# [Task prompt]
What is needed is every line of the material that contains "turn".

# [Given data]
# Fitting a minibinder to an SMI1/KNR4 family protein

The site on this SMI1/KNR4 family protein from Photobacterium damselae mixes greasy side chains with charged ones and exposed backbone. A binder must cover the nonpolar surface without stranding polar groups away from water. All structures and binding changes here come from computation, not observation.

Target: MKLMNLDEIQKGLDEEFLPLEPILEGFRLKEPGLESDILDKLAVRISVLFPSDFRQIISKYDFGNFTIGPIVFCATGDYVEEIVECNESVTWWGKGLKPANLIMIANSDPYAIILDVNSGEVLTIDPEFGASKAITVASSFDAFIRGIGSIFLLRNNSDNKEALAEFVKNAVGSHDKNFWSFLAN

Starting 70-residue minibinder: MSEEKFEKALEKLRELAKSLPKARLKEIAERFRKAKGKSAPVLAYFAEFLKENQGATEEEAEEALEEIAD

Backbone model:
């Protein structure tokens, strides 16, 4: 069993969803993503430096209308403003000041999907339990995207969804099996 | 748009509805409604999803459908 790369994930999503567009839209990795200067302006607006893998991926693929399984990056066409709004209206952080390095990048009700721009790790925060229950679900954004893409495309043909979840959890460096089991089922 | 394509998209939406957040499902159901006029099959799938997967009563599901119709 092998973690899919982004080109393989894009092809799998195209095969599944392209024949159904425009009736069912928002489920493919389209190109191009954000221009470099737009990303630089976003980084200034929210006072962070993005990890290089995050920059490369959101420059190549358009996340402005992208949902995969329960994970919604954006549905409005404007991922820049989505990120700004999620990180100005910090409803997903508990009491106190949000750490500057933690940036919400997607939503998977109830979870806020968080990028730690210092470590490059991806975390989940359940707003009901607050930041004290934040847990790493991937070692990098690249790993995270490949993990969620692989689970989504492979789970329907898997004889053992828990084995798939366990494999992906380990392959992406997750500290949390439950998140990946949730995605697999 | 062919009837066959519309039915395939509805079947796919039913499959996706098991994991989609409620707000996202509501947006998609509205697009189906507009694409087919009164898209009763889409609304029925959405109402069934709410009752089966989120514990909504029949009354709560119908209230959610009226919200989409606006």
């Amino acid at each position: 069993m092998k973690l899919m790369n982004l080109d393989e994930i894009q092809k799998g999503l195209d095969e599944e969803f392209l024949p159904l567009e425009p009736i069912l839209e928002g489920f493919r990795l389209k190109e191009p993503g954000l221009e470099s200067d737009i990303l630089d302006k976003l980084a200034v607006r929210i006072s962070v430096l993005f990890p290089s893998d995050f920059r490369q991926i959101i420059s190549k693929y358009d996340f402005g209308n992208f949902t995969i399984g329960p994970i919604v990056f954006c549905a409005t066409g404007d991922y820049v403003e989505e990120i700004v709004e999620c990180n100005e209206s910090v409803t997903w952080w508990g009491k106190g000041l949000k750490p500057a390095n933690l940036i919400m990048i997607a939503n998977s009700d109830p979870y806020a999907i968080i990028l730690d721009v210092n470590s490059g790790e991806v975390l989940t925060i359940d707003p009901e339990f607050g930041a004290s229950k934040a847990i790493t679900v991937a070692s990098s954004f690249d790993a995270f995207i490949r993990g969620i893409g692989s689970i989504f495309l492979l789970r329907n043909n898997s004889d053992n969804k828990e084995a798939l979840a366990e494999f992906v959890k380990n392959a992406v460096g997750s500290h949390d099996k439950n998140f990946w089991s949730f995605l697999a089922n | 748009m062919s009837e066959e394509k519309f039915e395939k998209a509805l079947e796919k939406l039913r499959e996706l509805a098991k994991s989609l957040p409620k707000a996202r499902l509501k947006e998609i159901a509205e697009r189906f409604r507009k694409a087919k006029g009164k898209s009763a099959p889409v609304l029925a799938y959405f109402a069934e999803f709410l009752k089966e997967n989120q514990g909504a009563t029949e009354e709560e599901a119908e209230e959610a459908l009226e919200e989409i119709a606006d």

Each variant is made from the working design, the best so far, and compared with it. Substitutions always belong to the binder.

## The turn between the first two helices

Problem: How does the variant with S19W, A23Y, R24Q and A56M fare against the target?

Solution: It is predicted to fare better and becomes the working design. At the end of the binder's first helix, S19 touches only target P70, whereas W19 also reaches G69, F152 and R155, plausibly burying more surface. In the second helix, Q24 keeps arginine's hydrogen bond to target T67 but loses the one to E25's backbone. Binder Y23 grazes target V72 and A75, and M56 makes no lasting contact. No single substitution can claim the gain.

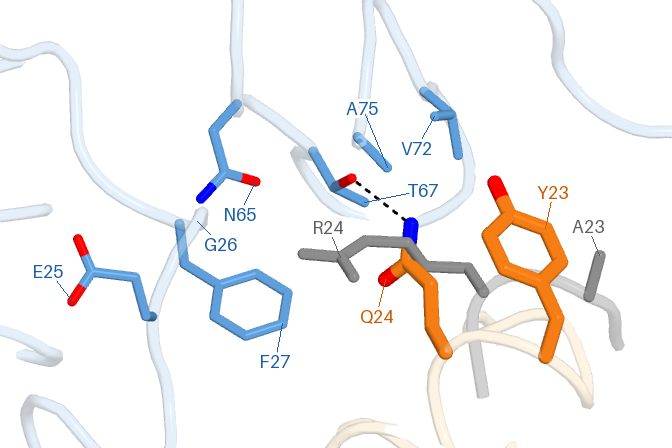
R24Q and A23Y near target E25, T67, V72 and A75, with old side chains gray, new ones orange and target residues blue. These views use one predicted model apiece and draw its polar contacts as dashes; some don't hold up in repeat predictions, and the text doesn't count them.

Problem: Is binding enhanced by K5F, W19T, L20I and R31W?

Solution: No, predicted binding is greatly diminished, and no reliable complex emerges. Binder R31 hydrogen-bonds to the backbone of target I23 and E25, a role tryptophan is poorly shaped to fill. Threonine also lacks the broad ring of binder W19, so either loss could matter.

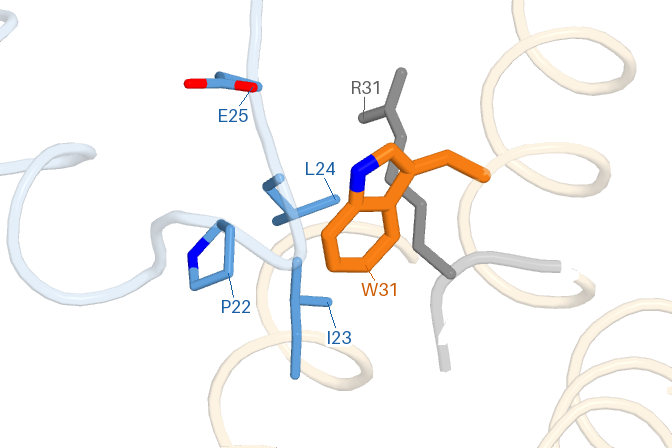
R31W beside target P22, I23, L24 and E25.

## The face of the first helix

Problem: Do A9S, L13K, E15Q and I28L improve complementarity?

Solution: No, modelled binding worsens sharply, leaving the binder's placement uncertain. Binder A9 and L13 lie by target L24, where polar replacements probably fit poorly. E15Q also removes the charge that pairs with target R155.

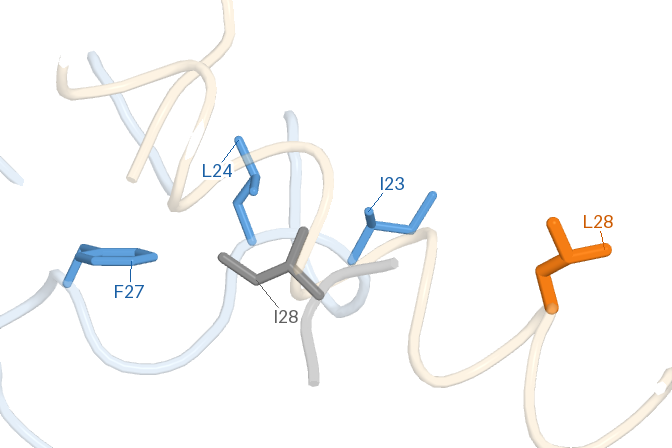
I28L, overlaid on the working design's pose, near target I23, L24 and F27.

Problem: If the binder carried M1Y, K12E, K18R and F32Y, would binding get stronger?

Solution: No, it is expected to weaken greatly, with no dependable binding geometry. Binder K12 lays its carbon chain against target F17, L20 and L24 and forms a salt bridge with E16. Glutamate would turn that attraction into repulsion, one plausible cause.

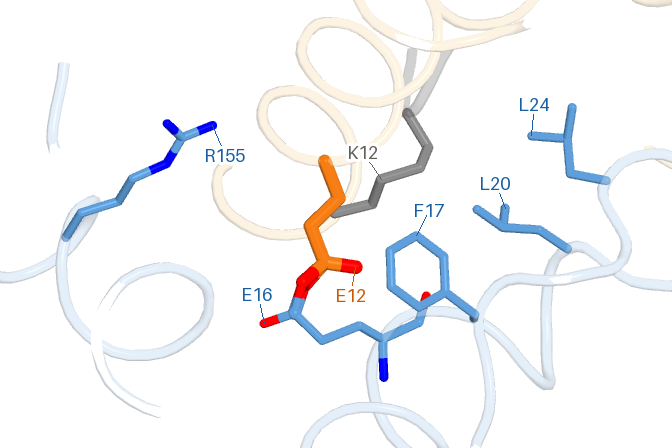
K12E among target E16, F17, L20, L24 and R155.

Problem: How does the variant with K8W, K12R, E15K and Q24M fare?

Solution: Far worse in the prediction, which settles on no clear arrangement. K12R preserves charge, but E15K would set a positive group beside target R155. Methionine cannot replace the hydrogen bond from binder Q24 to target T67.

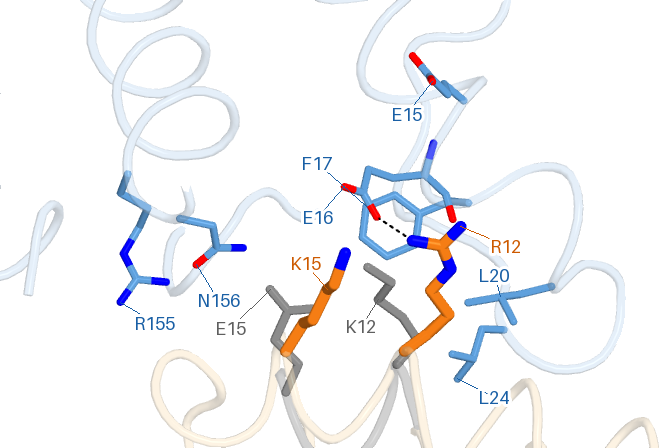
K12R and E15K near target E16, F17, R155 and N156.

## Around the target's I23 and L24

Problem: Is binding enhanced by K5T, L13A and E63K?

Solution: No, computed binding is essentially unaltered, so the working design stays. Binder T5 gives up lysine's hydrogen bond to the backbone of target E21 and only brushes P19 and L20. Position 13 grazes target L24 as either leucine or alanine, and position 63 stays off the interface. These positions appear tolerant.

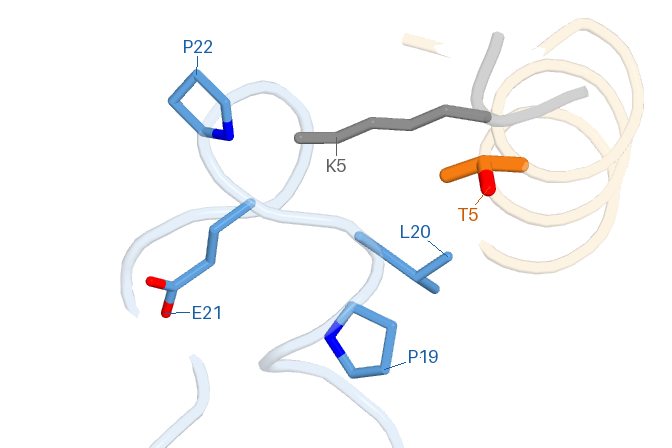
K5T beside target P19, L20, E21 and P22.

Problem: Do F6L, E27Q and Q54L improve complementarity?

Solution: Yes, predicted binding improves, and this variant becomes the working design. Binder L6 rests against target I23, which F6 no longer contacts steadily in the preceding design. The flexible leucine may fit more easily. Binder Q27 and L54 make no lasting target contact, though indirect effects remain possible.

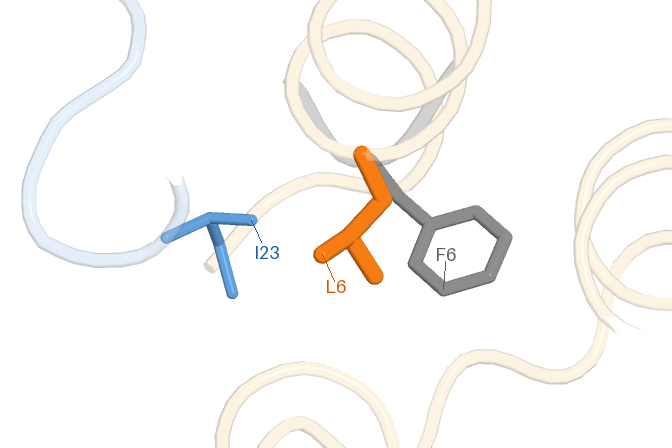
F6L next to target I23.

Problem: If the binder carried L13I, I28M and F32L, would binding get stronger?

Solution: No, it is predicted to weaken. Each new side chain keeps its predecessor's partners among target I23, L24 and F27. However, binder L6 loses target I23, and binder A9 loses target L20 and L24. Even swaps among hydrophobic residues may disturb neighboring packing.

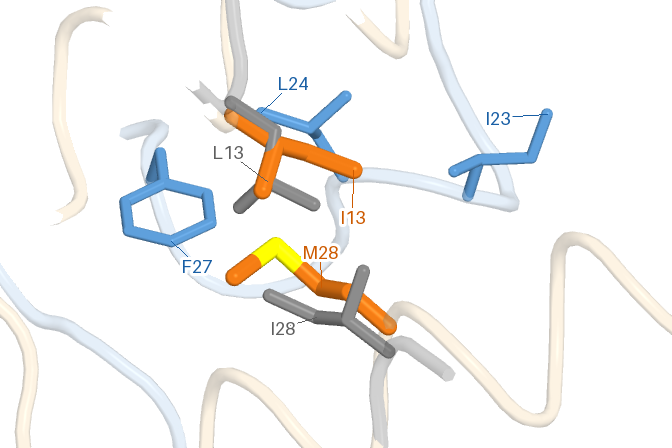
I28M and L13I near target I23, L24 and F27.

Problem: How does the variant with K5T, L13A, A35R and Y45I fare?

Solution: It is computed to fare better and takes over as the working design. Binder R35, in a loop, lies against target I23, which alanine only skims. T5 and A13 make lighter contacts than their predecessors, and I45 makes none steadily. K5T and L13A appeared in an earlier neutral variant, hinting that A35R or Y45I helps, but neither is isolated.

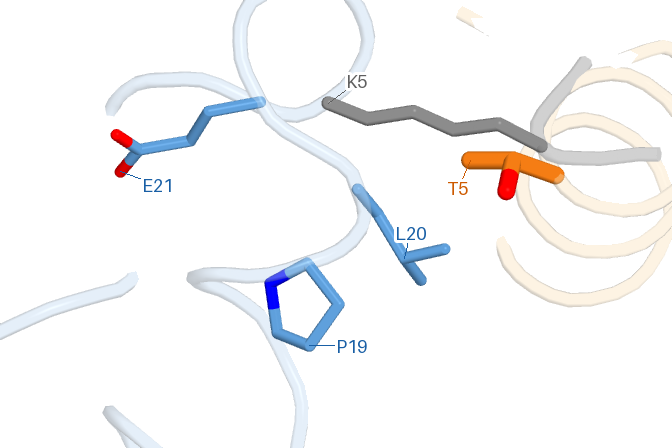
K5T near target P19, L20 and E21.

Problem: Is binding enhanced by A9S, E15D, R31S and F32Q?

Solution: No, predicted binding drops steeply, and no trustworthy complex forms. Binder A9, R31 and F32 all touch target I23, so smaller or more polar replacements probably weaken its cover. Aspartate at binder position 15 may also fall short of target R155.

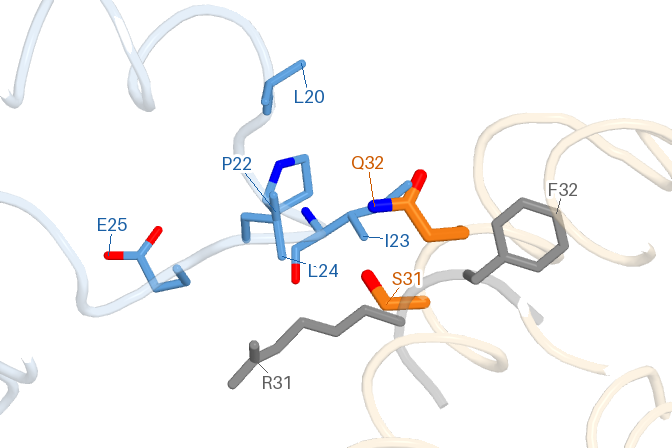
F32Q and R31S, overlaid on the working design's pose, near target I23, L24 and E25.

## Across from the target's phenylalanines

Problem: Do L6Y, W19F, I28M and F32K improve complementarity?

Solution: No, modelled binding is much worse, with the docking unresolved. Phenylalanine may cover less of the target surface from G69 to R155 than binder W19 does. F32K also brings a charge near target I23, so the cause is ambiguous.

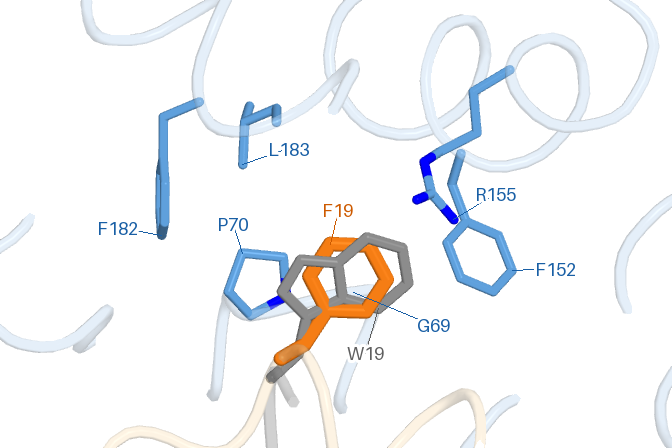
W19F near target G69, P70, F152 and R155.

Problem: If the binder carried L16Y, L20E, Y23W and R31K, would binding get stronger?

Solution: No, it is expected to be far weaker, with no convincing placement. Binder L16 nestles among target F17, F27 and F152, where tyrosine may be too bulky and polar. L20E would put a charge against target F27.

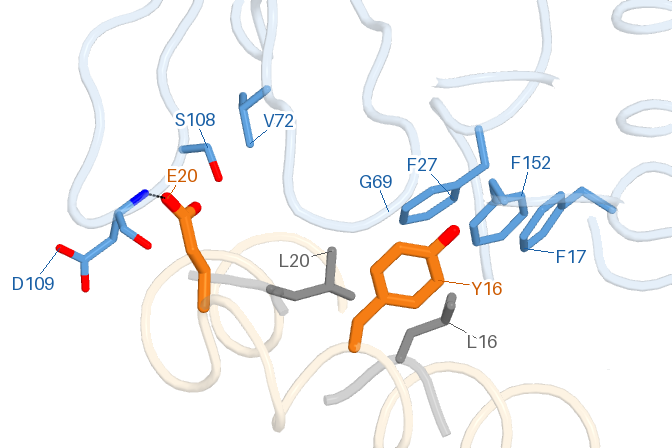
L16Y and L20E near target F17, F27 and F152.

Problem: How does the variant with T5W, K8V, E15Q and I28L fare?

# [Written answer]
## The turn between the first two helices
Solution: No, it is expected to weaken greatly, with no dependable binding geometry. Binder K12 lays its carbon chain against target F17, L20 and L24 and forms a salt bridge with E16. Glutamate would turn that attraction into repulsion, one plausible cause.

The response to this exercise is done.